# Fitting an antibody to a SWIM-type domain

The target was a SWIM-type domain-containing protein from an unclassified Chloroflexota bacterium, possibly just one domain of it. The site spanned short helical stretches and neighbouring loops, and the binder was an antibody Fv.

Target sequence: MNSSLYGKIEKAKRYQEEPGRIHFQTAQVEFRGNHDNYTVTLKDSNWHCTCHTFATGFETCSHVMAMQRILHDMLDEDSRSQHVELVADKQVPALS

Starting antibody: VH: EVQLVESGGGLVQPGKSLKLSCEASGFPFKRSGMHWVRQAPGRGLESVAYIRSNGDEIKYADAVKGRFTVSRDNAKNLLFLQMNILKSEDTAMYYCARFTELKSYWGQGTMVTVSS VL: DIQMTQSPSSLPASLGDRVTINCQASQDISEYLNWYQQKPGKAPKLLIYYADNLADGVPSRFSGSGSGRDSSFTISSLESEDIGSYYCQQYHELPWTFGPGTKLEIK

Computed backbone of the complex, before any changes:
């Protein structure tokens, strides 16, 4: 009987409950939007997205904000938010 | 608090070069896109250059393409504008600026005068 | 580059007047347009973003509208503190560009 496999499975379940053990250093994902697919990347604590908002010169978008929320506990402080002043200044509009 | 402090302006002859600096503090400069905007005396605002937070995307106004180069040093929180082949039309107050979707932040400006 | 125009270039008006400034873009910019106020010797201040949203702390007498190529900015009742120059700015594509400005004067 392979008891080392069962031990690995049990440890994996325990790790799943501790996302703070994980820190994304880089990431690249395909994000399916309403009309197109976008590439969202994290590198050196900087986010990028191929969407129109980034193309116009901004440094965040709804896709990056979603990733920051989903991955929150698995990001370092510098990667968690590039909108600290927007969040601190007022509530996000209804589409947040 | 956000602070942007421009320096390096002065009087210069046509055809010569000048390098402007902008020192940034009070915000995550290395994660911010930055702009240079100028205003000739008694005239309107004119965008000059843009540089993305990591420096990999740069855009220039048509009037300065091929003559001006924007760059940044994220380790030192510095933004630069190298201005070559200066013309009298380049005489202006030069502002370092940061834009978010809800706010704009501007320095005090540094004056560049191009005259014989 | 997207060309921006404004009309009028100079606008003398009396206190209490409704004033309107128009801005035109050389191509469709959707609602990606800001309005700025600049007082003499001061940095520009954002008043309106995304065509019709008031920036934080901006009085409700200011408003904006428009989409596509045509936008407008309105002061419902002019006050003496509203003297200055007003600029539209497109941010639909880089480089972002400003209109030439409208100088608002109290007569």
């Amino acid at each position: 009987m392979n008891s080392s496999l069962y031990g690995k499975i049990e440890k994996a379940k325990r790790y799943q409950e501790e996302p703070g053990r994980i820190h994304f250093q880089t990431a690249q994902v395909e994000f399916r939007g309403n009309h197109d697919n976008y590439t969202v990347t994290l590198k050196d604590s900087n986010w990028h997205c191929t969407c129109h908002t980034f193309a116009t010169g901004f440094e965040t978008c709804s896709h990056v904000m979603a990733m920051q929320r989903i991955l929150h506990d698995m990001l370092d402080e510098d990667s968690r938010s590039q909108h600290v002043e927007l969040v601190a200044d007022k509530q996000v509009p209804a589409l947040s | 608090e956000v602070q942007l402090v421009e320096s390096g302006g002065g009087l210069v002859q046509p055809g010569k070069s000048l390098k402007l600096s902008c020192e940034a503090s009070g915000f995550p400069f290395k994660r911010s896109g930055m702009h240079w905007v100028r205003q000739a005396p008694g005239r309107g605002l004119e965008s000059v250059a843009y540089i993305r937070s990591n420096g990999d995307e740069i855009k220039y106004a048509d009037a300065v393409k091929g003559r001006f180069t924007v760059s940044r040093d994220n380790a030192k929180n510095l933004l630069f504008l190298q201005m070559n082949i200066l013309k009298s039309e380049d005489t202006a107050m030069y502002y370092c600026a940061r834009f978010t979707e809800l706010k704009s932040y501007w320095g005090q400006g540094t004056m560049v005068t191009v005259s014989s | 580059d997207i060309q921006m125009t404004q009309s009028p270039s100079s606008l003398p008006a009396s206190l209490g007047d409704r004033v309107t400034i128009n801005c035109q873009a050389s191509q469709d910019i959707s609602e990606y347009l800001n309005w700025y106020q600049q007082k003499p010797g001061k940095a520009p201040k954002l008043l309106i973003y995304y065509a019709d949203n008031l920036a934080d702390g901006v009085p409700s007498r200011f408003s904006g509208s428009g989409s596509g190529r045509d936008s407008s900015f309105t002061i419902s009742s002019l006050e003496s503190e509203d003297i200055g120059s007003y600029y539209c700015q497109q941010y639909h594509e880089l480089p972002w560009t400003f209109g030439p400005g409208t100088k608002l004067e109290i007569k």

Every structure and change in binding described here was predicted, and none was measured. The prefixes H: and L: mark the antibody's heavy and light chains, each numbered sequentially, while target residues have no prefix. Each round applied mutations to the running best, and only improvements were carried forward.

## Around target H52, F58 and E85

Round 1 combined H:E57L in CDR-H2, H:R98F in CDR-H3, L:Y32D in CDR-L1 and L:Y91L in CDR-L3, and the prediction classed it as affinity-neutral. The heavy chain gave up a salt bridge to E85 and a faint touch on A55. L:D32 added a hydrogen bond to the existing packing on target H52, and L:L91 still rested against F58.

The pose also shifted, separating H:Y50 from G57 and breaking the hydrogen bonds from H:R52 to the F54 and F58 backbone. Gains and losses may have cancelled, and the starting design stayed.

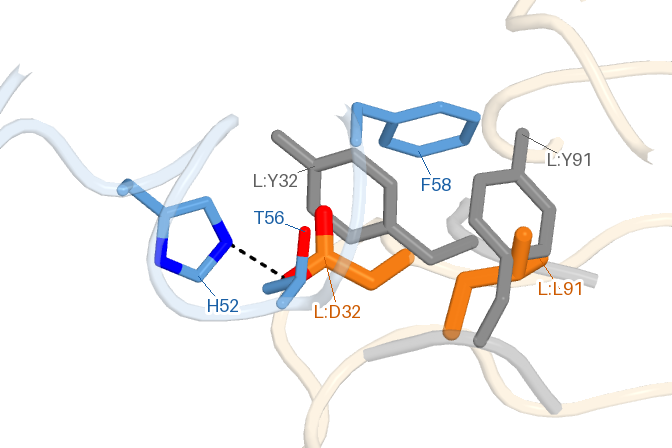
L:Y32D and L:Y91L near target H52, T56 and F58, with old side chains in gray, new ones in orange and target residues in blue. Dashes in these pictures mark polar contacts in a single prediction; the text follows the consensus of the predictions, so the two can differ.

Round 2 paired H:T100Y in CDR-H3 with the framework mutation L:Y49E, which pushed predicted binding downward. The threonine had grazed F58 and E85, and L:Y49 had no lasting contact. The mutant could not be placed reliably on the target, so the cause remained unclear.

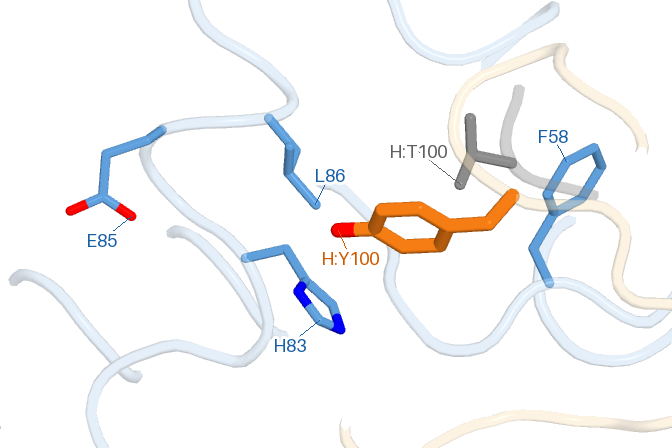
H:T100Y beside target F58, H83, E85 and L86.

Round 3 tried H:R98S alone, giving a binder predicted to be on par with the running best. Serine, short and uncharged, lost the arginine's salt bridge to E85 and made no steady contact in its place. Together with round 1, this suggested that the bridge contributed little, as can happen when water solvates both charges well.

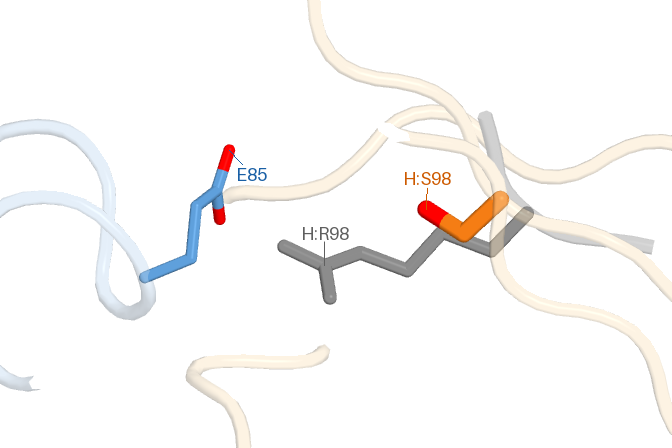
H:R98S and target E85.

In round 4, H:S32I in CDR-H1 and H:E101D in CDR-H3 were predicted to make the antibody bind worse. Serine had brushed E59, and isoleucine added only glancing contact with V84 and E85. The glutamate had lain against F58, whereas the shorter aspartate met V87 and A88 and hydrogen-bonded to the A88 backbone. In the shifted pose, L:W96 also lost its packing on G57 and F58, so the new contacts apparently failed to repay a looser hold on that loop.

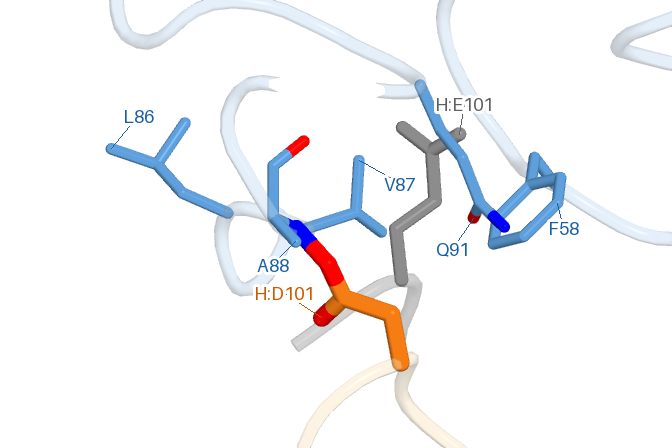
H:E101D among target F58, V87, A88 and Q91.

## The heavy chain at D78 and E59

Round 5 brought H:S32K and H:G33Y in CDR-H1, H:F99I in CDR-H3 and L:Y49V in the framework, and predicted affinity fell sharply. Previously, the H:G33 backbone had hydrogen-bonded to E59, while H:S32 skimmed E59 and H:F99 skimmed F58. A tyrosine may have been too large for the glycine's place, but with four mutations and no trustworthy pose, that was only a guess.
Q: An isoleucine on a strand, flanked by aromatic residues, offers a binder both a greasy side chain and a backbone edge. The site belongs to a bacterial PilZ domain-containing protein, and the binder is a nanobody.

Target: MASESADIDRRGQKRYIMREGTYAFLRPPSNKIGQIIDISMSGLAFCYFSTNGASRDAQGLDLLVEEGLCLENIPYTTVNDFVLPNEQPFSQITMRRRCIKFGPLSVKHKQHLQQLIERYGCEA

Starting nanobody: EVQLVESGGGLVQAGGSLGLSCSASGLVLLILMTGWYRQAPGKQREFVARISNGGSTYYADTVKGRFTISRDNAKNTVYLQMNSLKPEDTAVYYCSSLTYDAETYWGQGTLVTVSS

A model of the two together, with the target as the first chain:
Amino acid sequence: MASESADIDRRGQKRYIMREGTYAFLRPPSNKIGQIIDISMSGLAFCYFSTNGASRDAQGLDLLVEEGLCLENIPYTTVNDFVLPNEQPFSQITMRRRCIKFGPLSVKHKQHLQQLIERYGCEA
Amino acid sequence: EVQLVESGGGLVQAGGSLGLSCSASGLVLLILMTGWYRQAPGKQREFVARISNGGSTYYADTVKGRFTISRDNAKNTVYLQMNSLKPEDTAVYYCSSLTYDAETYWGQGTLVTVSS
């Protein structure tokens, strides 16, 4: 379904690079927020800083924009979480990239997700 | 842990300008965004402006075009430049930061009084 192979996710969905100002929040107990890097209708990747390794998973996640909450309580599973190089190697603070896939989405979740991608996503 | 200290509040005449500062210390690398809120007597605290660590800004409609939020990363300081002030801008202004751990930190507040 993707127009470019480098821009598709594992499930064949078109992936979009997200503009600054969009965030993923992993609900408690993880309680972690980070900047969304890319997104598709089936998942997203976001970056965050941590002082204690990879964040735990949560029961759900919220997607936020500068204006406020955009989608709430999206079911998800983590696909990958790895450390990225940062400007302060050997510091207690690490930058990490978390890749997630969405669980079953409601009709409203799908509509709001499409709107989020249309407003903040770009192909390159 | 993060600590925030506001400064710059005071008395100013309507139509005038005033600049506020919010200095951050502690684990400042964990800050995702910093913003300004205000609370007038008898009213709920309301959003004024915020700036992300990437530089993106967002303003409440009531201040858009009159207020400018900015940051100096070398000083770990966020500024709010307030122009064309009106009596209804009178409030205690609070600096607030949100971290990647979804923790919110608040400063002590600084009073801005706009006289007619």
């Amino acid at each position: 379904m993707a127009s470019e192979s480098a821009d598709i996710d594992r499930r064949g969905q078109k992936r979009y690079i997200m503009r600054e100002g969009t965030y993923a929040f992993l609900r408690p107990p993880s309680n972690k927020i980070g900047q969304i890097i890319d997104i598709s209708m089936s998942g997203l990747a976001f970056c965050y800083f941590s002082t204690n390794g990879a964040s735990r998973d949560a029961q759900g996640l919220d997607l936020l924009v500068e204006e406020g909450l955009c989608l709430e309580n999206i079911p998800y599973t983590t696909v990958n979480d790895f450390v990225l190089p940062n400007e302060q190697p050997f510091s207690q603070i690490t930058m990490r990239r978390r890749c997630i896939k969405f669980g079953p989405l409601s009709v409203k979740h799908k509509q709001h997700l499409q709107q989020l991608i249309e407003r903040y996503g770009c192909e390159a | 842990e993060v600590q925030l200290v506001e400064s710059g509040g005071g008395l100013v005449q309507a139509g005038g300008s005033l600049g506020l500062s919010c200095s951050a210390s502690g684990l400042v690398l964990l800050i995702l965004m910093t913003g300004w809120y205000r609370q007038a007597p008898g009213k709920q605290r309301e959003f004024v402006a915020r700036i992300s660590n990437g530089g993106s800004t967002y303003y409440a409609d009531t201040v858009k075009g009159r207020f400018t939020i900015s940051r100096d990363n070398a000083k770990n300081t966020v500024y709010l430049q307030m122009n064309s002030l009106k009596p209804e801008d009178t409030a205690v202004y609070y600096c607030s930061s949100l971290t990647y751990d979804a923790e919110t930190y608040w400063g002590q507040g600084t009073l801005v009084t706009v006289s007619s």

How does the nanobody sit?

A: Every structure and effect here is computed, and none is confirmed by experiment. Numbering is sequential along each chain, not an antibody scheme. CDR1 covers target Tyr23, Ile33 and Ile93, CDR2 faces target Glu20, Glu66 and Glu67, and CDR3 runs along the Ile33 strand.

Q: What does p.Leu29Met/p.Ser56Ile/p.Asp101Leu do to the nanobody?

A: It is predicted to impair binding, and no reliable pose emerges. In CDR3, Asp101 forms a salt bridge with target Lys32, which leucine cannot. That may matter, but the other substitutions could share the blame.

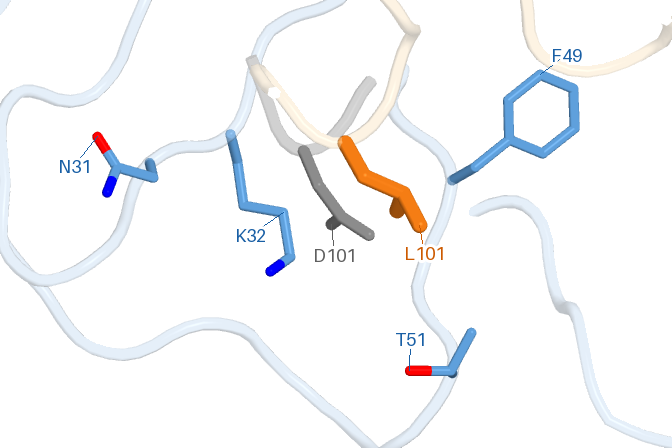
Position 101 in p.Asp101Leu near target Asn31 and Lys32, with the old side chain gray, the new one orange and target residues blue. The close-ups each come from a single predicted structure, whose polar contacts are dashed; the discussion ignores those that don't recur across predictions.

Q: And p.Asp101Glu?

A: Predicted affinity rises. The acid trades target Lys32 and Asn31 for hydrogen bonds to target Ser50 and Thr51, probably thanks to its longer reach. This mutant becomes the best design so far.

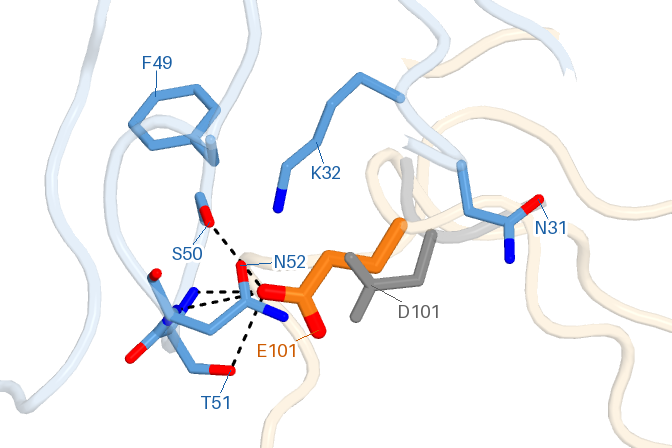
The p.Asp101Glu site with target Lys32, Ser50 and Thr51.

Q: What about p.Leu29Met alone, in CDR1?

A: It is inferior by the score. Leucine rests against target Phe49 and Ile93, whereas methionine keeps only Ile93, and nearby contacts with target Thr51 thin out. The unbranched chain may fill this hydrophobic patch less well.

What is needed: Reproduce word for word the material above, starting with the line that has "How does the nanobody sit?" and stopping after the line that has "A: It is predicted".

Expected answer:
How does the nanobody sit?

A: Every structure and effect here is computed, and none is confirmed by experiment. Numbering is sequential along each chain, not an antibody scheme. CDR1 covers target Tyr23, Ile33 and Ile93, CDR2 faces target Glu20, Glu66 and Glu67, and CDR3 runs along the Ile33 strand.

Q: What does p.Leu29Met/p.Ser56Ile/p.Asp101Leu do to the nanobody?

A: It is predicted to impair binding, and no reliable pose emerges. In CDR3, Asp101 forms a salt bridge with target Lys32, which leucine cannot. That may matter, but the other substitutions could share the blame.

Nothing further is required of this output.